In other embodiments, the resiliency additive may be included in the cover composition along with one or more other components. For example, the cover composition may also include a base polymer. In some embodiments, the base polymer may be present in the cover composition in an amount of about 5 percent to about 95 percent or about 10 percent to about 90 percent or about 20 percent to about 80 percent or about 30 percent to about 70 percent or about 40 percent to about 60 percent by weight resiliency additive based on the total weight of the cover composition. In another example, the cover composition includes about 10 percent to about 70 percent or about 20 percent to about 60 percent or about 30 percent to about 50 percent or about 10 percent to about 50 percent or about 30 percent to about 70 percent or about 10 percent to about 30 percent or about 50 percent to about 70 percent by weight base polymer based on the total weight of the cover composition. In a further example, the cover composition may include about 30 percent to about 90 percent or about 40 percent to about 80 percent or about 50 percent to about 70 percent or about 60 percent to about 90 percent or about 30 percent to about 60 percent or about 30 percent to about 50 percent or about 70 percent to about 90 percent by weight base polymer based on the total weight of the cover composition. In some embodiments, the cover may include a blend of two or more base polymers.
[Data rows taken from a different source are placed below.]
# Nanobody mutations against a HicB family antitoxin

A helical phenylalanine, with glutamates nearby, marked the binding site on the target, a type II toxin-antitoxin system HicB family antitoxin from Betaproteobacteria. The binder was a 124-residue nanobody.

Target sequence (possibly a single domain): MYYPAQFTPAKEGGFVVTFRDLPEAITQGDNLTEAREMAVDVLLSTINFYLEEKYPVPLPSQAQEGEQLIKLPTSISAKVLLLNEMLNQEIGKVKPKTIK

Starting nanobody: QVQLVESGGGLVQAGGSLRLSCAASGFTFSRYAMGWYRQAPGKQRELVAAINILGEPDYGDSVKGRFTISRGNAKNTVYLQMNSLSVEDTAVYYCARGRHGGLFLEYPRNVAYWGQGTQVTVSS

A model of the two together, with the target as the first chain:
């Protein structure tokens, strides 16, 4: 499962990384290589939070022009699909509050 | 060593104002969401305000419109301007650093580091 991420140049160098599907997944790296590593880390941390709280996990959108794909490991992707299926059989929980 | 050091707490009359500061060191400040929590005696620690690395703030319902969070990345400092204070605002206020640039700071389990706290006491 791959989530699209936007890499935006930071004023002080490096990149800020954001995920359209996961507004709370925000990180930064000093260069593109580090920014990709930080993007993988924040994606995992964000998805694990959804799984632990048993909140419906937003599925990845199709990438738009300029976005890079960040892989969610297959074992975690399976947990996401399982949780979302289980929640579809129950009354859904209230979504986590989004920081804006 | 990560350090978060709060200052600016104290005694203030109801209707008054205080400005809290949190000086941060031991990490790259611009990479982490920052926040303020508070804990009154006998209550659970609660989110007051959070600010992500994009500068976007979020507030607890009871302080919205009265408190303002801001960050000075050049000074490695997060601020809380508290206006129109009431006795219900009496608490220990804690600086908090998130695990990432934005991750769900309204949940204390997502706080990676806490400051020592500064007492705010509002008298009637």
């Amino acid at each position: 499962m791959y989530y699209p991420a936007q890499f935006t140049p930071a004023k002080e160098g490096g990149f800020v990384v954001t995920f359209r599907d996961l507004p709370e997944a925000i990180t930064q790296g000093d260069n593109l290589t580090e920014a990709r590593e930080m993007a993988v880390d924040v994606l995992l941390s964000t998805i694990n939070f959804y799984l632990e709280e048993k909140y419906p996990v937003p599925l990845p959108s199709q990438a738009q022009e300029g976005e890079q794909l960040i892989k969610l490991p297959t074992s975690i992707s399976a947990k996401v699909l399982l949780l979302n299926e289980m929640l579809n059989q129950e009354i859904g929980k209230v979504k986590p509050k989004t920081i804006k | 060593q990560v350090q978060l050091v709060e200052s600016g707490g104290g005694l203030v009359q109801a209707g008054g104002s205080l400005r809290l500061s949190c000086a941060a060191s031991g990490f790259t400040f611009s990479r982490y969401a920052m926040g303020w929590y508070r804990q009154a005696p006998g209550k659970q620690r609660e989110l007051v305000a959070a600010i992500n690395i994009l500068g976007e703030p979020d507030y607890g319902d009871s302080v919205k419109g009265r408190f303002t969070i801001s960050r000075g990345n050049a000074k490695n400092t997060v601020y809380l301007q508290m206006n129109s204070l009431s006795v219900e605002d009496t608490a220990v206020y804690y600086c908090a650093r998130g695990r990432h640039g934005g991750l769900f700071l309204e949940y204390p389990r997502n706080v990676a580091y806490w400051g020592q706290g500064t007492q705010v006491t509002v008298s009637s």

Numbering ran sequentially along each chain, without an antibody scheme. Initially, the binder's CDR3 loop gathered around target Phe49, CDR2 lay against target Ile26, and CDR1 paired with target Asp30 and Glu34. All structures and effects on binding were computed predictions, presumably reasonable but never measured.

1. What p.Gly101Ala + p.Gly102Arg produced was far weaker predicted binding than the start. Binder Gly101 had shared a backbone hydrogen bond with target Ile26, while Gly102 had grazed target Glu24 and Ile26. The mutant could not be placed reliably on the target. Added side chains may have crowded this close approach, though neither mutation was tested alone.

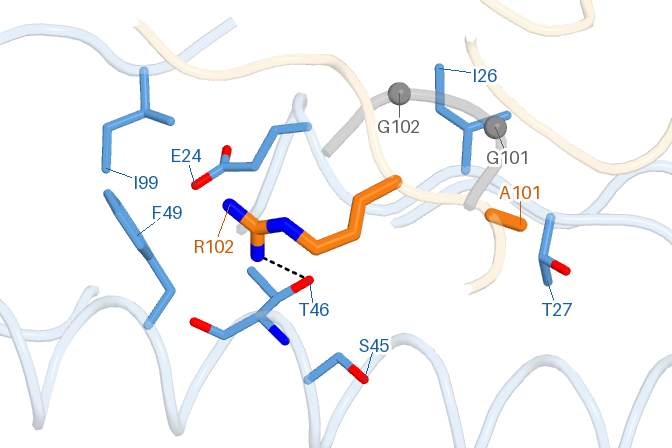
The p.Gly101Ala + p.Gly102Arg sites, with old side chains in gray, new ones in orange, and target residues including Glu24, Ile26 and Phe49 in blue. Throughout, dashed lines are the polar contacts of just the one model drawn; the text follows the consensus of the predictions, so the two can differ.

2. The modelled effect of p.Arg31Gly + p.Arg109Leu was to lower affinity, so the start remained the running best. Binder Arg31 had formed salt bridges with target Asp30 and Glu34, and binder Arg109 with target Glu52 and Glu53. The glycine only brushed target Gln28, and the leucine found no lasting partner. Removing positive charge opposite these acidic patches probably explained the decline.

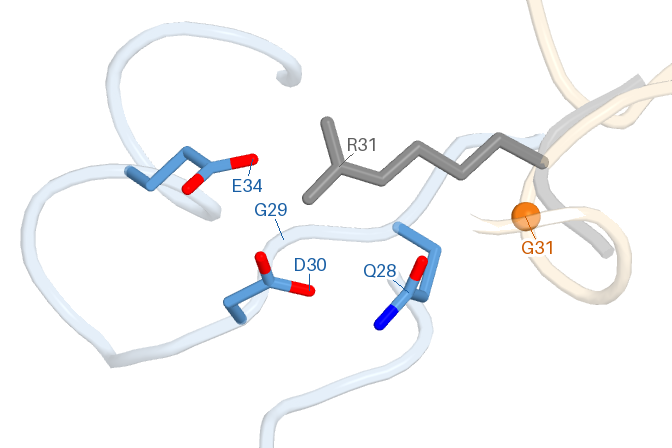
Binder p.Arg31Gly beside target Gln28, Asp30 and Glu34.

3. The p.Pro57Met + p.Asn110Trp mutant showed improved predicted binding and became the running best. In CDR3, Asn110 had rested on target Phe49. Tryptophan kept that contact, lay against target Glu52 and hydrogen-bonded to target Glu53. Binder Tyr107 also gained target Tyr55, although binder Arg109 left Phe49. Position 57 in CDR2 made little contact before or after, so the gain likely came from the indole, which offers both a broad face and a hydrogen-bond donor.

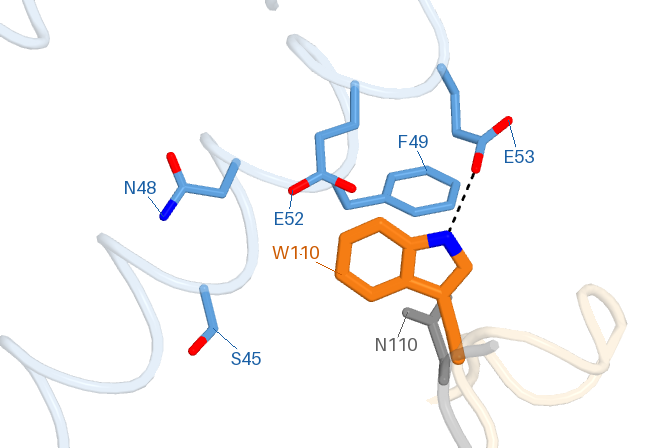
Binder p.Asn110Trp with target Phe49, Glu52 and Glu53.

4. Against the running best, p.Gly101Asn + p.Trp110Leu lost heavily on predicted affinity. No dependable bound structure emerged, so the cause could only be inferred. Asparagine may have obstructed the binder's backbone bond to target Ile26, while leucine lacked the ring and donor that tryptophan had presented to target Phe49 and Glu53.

The base polymer may be a variety of materials depending on the desired characteristics and performance of a golf ball having a cover formed from a cover composition as described herein, e.g., including a base polymer and a resiliency additive. Examples of materials suitable for use as the base polymer include, but are not limited to, polyurethanes; polyureas; copolymers, blends and hybrids of polyurethane and polyurea; olefin-based copolymer ionomer resins; polyethylene, including, for example, low density polyethylene, linear low density polyethylene, and high density polyethylene; polypropylene; rubber-toughened olefin polymers; acid copolymers, for example, poly(meth)acrylic acid, which do not become part of an ionomeric copolymer; plastomers; flexomers; styrene/butadiene/styrene block copolymers; styrene/ethylene-butylene/styrene block copolymers; dynamically vulcanized elastomers; copolymers of ethylene and vinyl acetates; copolymers of ethylene and methyl acrylates; polyvinyl chloride resins; polyamides, poly(amide-ester) elastomers, and graft copolymers of ionomer; cross-linked trans-polyisoprene and blends thereof; polyester-based thermoplastic elastomers; polyurethane-based thermoplastic elastomers; synthetic or natural vulcanized rubber; and combinations thereof.

In other embodiments, the base polymer is a polyurethane, polyurea, or hybrid of polyurethane-polyurea. When used as cover layer materials, polyurethanes and polyureas can be thermoset or thermoplastic. Thermoset materials can be formed into golf ball layers by conventional casting or reaction injection molding techniques. Thermoplastic materials can be formed into golf ball layers by conventional compression or injection molding techniques. Generally, cover layers made from polyurethane, polyurea, or hybrids of polyurethane-polyurea have a low resilience. Without being bound to any particular theory, including the resiliency additive in a cover layer formed from polyurethane, polyurea, or hybrid of polyurethane-polyurea may allow for the resiliency of the cover layer to be increased or tailored to a desired core value.